Benjamin Lindquist

Leo Marx Career Development Assistant Professor of the History and Culture of Science and Technology

Assistant Professor, Department of Electrical Engineering and Computer Science (EECS), Schwarzman College of Computing (SCC)

Benjamin Lindquist is a historian of computing and artificial intelligence. His work centers on the replication of human attributes once thought beyond the reach of computation. Emotion, irrationality, and the idiosyncrasies of human language form the heart of that inquiry.

His first book, The Feeling Machine: How Talking Computers Learned Emotion, is under contract with the University of Chicago Press.

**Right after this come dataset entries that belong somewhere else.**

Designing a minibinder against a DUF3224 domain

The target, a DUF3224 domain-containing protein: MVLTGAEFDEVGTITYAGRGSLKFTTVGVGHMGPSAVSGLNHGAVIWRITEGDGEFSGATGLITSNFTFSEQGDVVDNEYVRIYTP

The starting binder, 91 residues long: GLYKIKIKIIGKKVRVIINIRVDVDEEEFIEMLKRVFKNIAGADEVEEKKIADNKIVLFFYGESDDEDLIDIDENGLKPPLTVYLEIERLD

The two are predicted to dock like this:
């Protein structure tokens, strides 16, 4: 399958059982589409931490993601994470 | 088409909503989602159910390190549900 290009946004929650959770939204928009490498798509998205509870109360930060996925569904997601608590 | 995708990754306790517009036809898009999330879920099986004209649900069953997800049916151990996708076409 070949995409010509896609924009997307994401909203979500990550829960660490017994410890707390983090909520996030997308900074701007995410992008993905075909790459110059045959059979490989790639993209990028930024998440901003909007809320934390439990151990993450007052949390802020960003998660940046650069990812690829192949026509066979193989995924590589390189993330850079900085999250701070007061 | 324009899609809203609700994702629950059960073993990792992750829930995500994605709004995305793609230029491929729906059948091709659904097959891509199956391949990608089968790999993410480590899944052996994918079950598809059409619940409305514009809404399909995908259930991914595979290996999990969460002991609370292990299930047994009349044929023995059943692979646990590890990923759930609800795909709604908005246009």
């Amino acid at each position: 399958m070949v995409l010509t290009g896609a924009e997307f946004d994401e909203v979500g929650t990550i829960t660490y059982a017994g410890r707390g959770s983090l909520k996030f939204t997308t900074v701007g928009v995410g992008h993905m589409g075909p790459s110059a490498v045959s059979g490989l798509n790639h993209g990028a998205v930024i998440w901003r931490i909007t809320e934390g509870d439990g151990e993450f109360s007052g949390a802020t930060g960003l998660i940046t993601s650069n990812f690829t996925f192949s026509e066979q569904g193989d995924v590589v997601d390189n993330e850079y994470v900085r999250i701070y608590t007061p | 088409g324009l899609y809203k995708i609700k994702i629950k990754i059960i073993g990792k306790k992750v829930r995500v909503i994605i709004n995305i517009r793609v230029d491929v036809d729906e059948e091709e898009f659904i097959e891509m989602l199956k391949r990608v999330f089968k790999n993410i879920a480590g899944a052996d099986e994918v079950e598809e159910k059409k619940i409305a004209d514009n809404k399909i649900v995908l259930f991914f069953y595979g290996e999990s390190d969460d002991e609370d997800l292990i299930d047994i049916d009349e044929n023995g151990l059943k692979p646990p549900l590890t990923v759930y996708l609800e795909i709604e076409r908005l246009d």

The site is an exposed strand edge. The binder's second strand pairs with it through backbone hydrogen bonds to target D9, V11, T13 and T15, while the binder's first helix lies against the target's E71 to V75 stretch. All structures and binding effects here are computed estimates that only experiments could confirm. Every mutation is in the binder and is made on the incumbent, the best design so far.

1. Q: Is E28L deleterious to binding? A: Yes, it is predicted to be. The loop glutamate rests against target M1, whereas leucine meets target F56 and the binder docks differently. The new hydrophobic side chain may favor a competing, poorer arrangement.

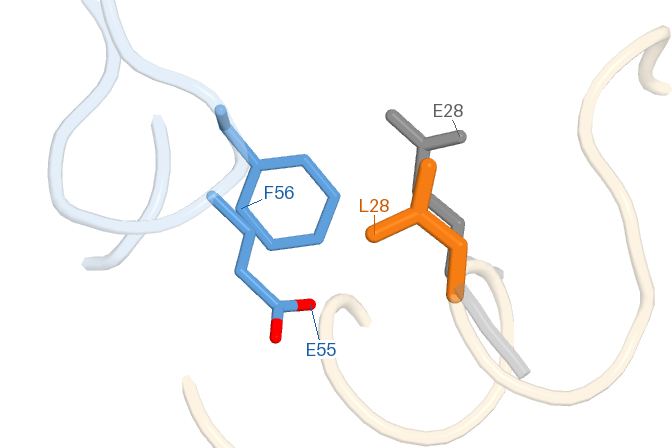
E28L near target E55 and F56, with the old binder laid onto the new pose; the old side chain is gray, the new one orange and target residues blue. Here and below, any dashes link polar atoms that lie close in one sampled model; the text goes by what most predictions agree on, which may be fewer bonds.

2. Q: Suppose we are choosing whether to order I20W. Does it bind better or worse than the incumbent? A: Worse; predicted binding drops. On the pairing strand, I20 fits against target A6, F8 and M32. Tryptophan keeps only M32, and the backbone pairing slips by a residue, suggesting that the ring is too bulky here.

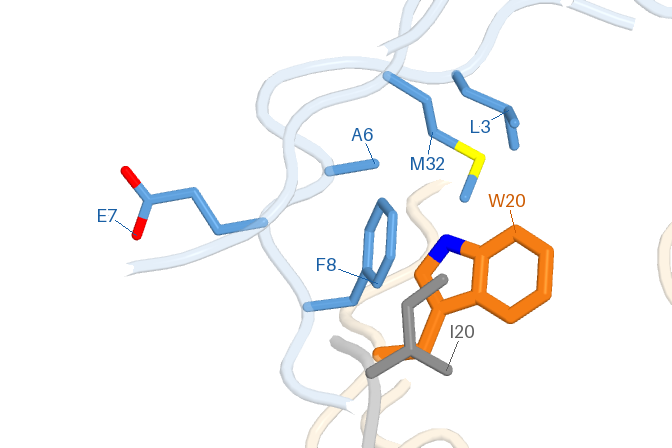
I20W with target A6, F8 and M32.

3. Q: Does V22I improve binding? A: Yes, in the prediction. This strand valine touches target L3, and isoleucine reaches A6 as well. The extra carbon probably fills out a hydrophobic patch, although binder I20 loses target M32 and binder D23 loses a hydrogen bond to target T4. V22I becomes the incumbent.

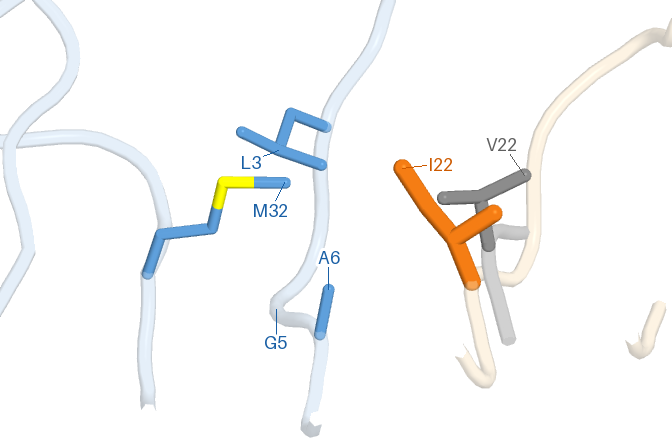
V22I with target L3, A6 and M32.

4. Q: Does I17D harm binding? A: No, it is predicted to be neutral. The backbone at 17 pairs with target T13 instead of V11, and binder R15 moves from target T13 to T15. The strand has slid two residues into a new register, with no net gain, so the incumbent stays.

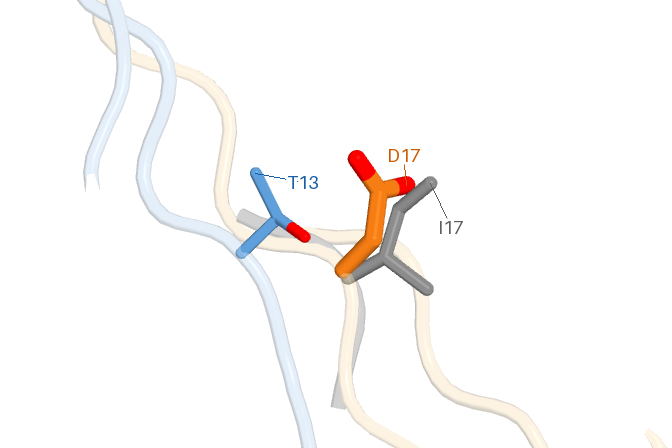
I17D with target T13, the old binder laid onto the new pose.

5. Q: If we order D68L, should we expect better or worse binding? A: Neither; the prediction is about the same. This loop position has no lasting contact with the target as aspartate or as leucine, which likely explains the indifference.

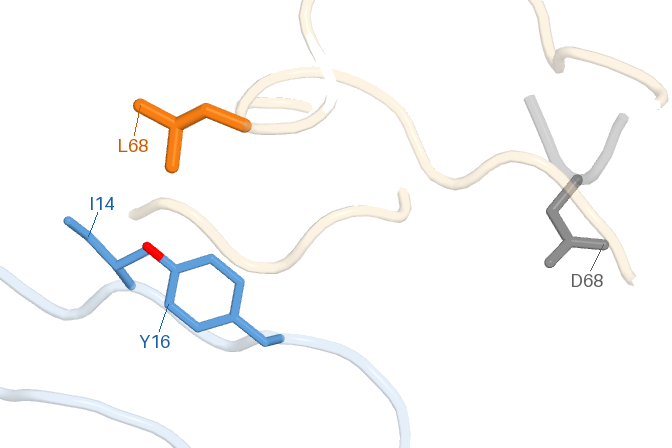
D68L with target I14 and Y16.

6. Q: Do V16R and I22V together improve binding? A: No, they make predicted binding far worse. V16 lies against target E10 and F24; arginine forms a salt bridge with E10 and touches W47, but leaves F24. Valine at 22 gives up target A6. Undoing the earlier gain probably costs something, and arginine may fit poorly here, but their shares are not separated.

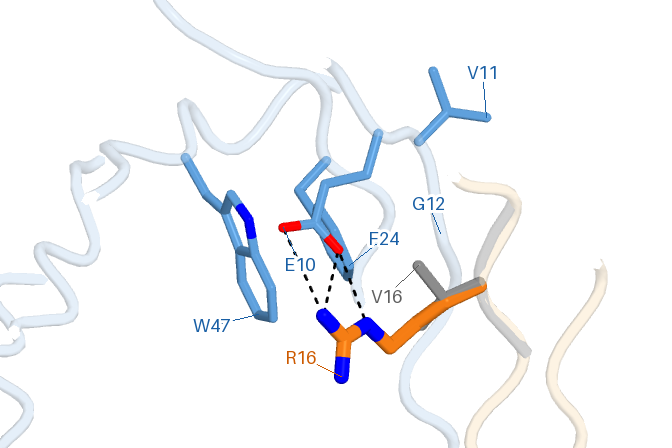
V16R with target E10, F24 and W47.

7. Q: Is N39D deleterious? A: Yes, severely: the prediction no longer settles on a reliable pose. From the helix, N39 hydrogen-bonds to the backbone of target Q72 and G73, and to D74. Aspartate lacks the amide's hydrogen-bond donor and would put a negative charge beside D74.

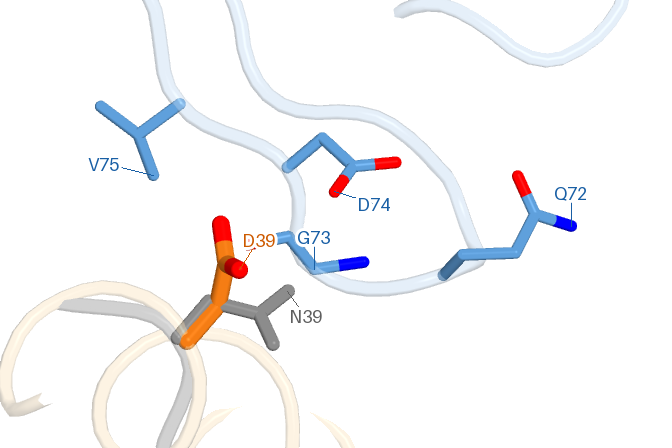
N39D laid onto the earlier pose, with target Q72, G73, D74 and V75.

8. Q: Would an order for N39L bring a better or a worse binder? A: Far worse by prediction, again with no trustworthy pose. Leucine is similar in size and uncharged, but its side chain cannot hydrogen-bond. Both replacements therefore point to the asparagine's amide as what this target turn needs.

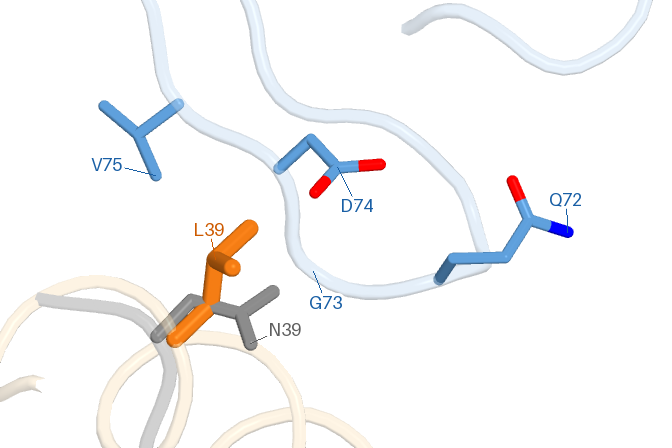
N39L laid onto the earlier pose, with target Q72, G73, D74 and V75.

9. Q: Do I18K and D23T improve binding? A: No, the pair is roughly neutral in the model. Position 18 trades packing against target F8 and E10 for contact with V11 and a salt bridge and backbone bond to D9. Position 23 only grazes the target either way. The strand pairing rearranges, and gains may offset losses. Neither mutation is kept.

It traces how a global cohort of postwar engineers slowly came to see that computers needed to emulate affect in order to reach the dream of man-computer symbiosis. The trouble was that early attempts to strip synthetic speech down to its information-bearing elements had inadvertently undermined human-computer interaction. In contrast, researchers soon realized that the expressive texture of speech wasn’t noise at all. Instead, qualities like emotion shape the signal that listeners lean on to make sense of spoken language.

His second project, The Irrational Computer, builds on these insights by recovering an overlooked but critical strand in the history of thinking machines. It examines how in the middle of the twentieth century, some computer scientists reached a counterintuitive conclusion: to make computers more “human,” they first needed to become a little less “rational.” Well-known figures flirted with randomness, error, and even careless construction to coax originality out of machines. By the 1950s, these experiments gave rise to the first “random” neural networks, perceptrons chief among them. These forerunners laid the groundwork for today’s large language models. In other words, the so-called hallucinations that now frustrate users were once a feature, not a flaw.

Lindquist’s work has appeared in or is forthcoming from Critical Inquiry, American Historical Review, Information & Culture, and Material Religion. He previously held a Mellon Postdoctoral Fellowship at Northwestern University’s Science in Human Culture Program, and his research has been supported by the Fulbright Program, the German Academic Exchange Service (DAAD), the Max Planck Institute for the History of Science, the Beinecke Rare Book and Manuscript Library, Creative Time, and the American Academy in Rome.